New clean-air regulations from the Environmental Protection Agency will force electric utilities in the eastern U.S. to spend tens of millions of dollars on pollution-control equipment to trim sulfur dioxide and nitrogen oxide emissions from coal-fired powerplants.

Data courtesy of the EPA
Map shows clean air rules and policies by state.

EPA's Cross-State Air Pollution Rule, announced on July 7, requires utilities in 27 states to cut emissions or buy allowances from the market, starting in 2012. Even tougher rules take effect in 2014, when EPA and state actions will require SO emissions to be cut 73% from 2005 levels and NOx emissions to drop by 54%. EPA's new rule targets SO and NOx because they can cross state lines, react with the atmosphere and contribute to harmful smog and soot levels.

The new rule's short notice and inclusion of some unexpected states, especially Texas, could be troublesome, say Carl Weilert and Block Andrews, air-quality specialists at Burns and McDonnell, Kansas City, Mo.

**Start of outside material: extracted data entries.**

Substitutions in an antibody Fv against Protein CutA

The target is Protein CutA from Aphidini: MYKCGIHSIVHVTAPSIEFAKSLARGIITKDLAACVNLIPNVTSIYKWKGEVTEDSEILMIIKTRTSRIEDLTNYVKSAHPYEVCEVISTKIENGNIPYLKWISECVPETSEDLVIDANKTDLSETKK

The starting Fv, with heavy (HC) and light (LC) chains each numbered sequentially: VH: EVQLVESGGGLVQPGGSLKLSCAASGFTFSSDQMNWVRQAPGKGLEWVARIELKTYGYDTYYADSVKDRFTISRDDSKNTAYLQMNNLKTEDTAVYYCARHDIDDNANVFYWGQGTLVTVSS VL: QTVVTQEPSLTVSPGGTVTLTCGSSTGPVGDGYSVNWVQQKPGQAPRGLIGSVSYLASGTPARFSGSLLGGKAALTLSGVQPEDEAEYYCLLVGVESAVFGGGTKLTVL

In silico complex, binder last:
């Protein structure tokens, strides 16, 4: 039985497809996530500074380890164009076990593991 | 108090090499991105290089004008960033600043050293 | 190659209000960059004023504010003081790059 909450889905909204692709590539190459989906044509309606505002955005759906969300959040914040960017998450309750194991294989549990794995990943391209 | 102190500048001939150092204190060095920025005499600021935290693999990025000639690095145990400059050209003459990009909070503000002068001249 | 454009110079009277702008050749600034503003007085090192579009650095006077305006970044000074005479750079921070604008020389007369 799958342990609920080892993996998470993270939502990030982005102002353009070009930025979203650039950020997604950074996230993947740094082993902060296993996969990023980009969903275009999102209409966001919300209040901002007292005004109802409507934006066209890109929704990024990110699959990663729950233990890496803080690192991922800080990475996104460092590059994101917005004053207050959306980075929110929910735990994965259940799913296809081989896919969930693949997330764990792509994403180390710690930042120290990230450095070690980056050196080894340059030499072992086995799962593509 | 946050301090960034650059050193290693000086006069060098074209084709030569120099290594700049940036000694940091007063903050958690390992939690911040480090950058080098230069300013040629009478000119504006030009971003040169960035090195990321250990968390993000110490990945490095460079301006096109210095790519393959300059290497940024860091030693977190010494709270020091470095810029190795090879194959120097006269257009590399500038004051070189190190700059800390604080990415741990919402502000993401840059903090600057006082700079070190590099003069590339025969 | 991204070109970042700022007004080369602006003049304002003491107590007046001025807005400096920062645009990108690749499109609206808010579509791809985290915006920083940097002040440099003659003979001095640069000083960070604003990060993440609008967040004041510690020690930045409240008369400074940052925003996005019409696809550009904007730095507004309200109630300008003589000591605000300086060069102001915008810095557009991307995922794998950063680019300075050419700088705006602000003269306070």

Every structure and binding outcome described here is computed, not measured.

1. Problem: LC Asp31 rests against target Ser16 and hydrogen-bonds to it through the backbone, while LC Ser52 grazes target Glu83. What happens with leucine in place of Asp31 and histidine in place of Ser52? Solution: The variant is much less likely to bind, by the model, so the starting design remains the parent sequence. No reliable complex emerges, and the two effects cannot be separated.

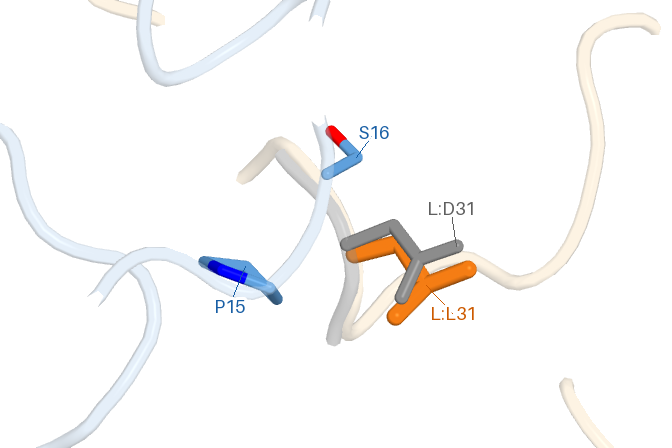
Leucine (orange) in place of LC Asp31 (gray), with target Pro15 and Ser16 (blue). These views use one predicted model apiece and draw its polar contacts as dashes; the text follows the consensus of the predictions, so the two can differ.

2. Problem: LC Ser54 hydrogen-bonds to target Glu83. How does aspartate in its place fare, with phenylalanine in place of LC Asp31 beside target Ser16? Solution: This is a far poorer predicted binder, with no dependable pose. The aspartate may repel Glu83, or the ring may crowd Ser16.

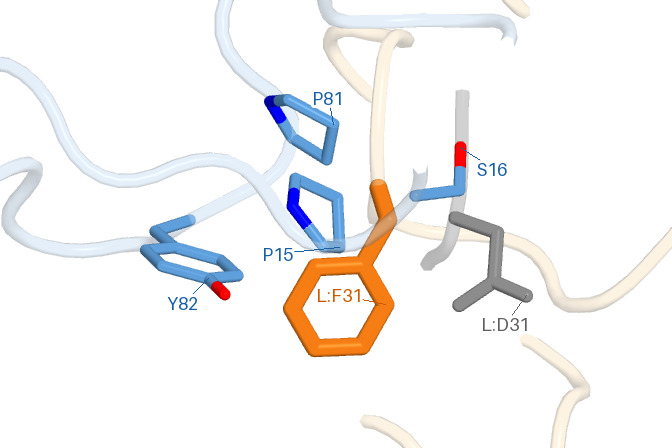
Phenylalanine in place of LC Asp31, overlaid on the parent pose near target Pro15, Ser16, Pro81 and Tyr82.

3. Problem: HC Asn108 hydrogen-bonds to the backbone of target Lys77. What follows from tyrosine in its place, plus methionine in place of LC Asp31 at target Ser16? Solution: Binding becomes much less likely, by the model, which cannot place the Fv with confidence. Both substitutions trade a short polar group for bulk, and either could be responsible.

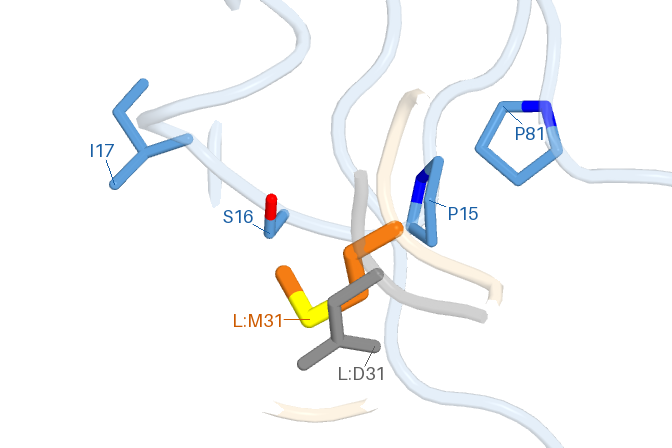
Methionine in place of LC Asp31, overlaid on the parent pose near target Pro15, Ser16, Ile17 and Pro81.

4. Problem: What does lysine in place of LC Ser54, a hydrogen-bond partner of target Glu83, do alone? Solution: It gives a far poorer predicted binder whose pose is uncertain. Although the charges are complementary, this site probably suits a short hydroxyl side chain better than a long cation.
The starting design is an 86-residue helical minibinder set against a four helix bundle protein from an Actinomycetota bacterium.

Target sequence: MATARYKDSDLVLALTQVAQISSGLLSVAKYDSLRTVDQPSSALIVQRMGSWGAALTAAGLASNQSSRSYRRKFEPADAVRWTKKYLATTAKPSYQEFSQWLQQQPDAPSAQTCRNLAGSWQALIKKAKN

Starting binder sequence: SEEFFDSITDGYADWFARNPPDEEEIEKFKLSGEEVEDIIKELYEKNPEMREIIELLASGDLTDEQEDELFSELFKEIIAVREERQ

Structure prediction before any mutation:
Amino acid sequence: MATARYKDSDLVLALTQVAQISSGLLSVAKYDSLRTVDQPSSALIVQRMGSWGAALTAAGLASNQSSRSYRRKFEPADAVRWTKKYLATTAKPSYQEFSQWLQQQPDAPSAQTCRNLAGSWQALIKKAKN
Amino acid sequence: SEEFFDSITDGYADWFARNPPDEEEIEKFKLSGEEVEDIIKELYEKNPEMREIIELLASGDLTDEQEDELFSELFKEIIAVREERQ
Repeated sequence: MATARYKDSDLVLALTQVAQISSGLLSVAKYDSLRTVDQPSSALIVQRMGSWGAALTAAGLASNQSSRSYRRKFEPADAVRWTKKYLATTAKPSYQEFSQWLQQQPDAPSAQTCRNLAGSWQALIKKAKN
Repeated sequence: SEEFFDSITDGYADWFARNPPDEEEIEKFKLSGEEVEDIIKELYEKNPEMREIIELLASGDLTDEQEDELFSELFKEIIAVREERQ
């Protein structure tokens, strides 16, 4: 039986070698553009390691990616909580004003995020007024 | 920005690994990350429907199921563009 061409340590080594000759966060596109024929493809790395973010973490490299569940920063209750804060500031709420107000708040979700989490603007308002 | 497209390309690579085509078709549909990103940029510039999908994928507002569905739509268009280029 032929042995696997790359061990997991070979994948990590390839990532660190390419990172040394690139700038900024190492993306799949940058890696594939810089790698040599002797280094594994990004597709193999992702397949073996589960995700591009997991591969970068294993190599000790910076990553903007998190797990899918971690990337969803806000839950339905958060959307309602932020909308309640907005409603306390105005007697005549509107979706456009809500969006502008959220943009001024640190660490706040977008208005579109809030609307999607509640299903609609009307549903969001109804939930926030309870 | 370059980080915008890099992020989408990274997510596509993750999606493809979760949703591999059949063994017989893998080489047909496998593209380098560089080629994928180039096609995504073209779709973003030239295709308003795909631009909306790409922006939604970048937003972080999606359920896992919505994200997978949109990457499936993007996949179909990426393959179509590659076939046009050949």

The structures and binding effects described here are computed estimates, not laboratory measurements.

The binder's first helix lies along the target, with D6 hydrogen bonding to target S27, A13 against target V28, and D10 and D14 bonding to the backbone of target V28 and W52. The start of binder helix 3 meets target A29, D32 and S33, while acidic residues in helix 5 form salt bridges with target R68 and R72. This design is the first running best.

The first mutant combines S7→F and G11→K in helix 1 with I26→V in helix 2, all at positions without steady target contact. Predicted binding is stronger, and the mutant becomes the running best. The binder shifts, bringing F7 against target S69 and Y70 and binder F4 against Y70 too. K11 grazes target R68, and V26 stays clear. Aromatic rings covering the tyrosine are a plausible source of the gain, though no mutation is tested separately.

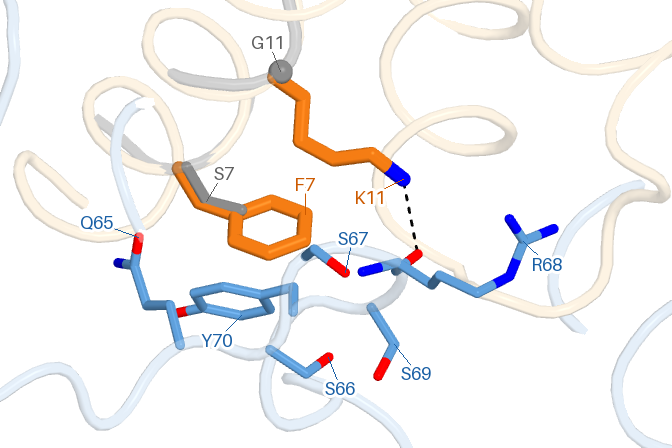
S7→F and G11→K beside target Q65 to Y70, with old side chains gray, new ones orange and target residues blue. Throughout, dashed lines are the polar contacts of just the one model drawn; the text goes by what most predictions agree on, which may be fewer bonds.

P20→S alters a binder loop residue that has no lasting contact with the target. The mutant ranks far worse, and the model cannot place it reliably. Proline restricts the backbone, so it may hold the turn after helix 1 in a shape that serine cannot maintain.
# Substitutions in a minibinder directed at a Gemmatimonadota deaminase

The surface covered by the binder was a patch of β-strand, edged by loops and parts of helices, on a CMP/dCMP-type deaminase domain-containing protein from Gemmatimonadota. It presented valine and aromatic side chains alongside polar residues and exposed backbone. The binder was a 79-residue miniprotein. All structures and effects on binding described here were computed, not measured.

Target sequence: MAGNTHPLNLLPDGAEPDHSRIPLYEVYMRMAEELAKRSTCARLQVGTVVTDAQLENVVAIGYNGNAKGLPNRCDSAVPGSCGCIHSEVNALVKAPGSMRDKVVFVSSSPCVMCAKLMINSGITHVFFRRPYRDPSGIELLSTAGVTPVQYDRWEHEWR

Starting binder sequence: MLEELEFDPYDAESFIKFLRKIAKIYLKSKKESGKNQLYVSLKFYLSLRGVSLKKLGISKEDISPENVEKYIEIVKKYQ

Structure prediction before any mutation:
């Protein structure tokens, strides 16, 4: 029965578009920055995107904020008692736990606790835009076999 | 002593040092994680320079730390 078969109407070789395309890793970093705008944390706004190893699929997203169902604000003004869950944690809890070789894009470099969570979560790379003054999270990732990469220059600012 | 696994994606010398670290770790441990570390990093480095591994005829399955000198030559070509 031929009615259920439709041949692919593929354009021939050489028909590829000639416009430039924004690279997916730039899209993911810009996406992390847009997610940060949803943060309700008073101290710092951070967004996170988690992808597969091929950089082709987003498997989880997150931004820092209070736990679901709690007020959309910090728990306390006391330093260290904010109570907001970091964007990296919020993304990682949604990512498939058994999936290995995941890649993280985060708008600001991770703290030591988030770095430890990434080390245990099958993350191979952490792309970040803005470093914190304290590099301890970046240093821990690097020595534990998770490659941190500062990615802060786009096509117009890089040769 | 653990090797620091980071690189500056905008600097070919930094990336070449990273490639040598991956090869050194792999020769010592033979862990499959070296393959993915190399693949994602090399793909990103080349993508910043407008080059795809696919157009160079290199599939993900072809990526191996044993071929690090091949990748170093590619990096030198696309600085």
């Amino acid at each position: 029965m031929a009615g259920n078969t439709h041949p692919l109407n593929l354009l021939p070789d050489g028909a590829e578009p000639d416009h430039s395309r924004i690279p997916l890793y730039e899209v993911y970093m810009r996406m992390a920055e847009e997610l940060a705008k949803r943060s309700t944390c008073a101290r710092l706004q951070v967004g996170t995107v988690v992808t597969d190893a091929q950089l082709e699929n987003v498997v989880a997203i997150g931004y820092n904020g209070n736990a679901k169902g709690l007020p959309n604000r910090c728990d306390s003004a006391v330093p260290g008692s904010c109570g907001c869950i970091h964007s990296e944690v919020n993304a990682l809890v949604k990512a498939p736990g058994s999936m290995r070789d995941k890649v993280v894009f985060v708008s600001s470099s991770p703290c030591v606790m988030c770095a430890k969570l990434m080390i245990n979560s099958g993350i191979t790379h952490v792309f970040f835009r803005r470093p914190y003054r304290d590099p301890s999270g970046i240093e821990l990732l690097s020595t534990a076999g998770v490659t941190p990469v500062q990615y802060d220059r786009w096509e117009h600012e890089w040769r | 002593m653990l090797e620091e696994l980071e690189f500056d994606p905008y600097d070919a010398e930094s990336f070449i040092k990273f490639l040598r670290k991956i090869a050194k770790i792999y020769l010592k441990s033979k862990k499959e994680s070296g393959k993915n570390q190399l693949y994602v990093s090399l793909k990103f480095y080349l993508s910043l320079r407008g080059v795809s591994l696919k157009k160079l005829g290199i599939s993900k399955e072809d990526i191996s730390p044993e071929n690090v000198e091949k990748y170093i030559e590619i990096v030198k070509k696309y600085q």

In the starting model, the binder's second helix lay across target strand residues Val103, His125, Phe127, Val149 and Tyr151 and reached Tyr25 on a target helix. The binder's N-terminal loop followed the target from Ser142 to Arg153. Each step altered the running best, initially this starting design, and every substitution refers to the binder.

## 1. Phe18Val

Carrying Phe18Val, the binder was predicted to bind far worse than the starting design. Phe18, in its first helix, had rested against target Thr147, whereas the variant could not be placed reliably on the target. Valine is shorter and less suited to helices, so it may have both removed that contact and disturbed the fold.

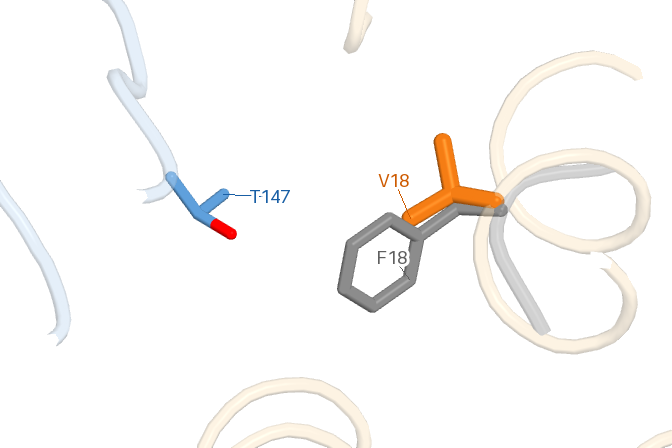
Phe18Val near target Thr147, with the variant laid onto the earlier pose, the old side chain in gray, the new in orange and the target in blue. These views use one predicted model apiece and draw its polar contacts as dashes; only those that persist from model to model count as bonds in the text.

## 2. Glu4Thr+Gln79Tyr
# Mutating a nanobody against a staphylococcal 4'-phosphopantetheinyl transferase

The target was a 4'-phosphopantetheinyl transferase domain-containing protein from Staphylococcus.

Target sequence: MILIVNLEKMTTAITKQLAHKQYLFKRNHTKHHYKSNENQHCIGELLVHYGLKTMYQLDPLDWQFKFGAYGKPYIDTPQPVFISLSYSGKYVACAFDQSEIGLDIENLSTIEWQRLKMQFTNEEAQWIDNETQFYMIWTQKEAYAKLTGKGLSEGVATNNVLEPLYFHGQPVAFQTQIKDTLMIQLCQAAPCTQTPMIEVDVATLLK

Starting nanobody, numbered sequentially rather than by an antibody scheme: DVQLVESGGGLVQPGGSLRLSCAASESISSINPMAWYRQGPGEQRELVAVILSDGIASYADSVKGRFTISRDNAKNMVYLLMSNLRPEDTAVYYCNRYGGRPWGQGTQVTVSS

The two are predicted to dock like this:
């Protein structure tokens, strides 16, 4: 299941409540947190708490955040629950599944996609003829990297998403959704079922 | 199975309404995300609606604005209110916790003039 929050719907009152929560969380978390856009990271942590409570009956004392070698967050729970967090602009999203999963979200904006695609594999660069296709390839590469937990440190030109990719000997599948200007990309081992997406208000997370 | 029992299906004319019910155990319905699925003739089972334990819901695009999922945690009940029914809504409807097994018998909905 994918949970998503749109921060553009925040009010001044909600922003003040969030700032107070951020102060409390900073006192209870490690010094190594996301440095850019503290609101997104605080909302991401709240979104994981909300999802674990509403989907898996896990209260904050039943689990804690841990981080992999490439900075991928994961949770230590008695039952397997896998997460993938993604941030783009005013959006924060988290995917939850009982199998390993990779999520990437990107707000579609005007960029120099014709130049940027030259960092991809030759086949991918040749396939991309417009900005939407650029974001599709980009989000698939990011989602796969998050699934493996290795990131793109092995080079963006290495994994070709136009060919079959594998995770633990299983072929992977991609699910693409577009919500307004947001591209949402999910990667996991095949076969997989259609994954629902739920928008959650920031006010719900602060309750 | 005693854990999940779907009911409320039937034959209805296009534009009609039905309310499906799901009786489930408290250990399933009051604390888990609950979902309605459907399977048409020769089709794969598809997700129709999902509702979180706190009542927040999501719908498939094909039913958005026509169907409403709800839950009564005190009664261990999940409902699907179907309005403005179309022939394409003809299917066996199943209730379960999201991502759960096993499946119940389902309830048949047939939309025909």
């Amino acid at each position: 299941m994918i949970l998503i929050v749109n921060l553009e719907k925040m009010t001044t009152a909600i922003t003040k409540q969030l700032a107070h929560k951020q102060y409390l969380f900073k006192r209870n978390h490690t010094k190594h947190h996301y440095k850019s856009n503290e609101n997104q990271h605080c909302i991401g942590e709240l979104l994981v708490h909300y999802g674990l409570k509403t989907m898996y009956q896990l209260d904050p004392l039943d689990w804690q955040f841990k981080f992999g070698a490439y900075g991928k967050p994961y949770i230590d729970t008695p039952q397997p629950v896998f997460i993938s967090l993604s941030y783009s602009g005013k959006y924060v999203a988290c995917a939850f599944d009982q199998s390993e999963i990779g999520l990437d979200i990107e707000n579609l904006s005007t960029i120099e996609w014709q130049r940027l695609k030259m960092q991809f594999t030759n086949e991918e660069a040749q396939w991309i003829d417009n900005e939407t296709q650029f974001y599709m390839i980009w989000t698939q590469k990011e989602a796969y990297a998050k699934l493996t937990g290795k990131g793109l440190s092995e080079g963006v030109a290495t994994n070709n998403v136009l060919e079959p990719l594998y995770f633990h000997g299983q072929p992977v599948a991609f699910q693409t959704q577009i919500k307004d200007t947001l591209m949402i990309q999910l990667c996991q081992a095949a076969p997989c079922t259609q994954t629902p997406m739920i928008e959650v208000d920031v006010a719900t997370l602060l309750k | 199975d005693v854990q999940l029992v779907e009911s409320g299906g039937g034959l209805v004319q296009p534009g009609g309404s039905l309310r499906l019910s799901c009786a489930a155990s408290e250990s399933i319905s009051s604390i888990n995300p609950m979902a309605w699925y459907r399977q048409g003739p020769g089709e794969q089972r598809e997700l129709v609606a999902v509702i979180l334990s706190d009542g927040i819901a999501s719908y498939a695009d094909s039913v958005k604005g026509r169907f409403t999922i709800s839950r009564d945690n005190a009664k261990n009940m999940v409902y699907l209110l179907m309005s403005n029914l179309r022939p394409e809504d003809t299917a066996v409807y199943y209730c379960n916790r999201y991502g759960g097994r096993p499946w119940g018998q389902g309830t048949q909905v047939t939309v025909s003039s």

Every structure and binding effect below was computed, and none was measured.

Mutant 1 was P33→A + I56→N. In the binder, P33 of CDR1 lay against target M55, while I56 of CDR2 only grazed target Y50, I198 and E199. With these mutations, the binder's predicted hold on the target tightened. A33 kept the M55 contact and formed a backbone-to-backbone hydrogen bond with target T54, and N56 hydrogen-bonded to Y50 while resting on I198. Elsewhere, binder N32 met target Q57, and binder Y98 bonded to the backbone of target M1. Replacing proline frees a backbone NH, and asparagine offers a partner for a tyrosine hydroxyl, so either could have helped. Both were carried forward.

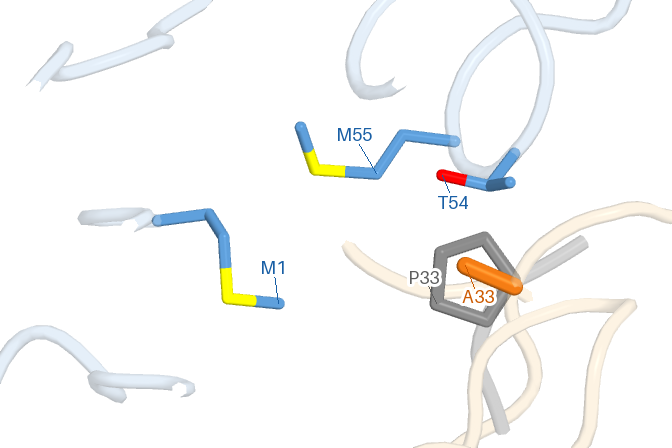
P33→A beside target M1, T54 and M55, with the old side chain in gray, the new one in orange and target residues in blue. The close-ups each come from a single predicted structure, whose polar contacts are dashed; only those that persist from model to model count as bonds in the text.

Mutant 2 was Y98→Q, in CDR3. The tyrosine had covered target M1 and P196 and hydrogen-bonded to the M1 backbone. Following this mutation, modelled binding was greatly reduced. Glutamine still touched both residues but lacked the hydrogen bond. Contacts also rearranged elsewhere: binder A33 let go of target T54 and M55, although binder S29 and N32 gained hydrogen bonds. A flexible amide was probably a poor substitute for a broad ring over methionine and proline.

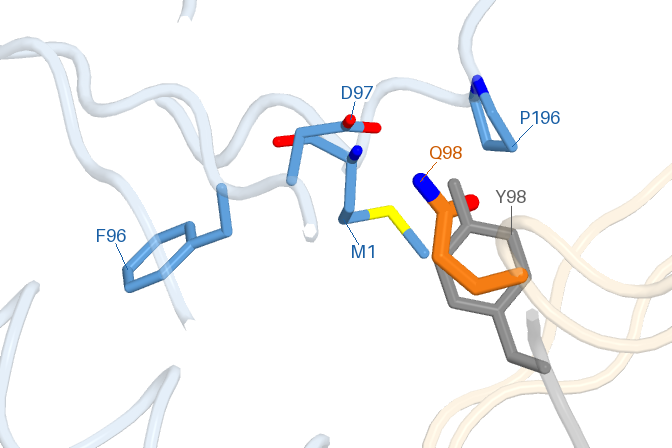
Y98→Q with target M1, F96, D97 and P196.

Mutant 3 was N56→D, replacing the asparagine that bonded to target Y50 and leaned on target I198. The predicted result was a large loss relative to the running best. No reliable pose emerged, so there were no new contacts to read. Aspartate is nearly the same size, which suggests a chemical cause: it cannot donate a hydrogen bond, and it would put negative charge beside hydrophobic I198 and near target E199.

“We are starting to get a sense of how difficult it is going to be,” Weilert says. Burns and McDonnell is working with some Texas utilities to help them comply with the new rule. A 2010 EPA proposed draft did not include Texas. Weilert says if a utility company doesn't have a compliance plan lined up, it “literally might have to choose between paying a fine and meeting demand.”

Andrews says the rule means that, as a whole, Texas utilities must cut SO emissions by 200,000 tons in 2012. “A nearly 50% reduction in six months is physically impossible,” he says.

Many utilities have emissions-control projects in the pipeline that originally were planned to comply with EPA's 2005 Clean Air Interstate Rule, which a federal appellate court ordered to be revised. But many of those projects are not slated to be complete until 2015.

Andy Byers, an associate vice president at Black & Veatch, Overland Park, Kan., isn't as pessimistic about the rule's impact. He points out that it gives utilities many options for meeting pollution-reduction targets, either by buying allowances or running different plants in their portfolios. Many utilities, which already have begun to install pollution-control equipment, may be able to meet the targets.

Weilert, Andrews and Byers agree the new transport rule—along with an EPA regulation requiring maximum achievable control technology and a proposed rule on cooling water—make it harder for coal plants to be economical at a time when the price of natural gas is about equal to the price of coal. Byers says, “When all of those things are added together, it will force companies to install controls or repower their plants or retire them.”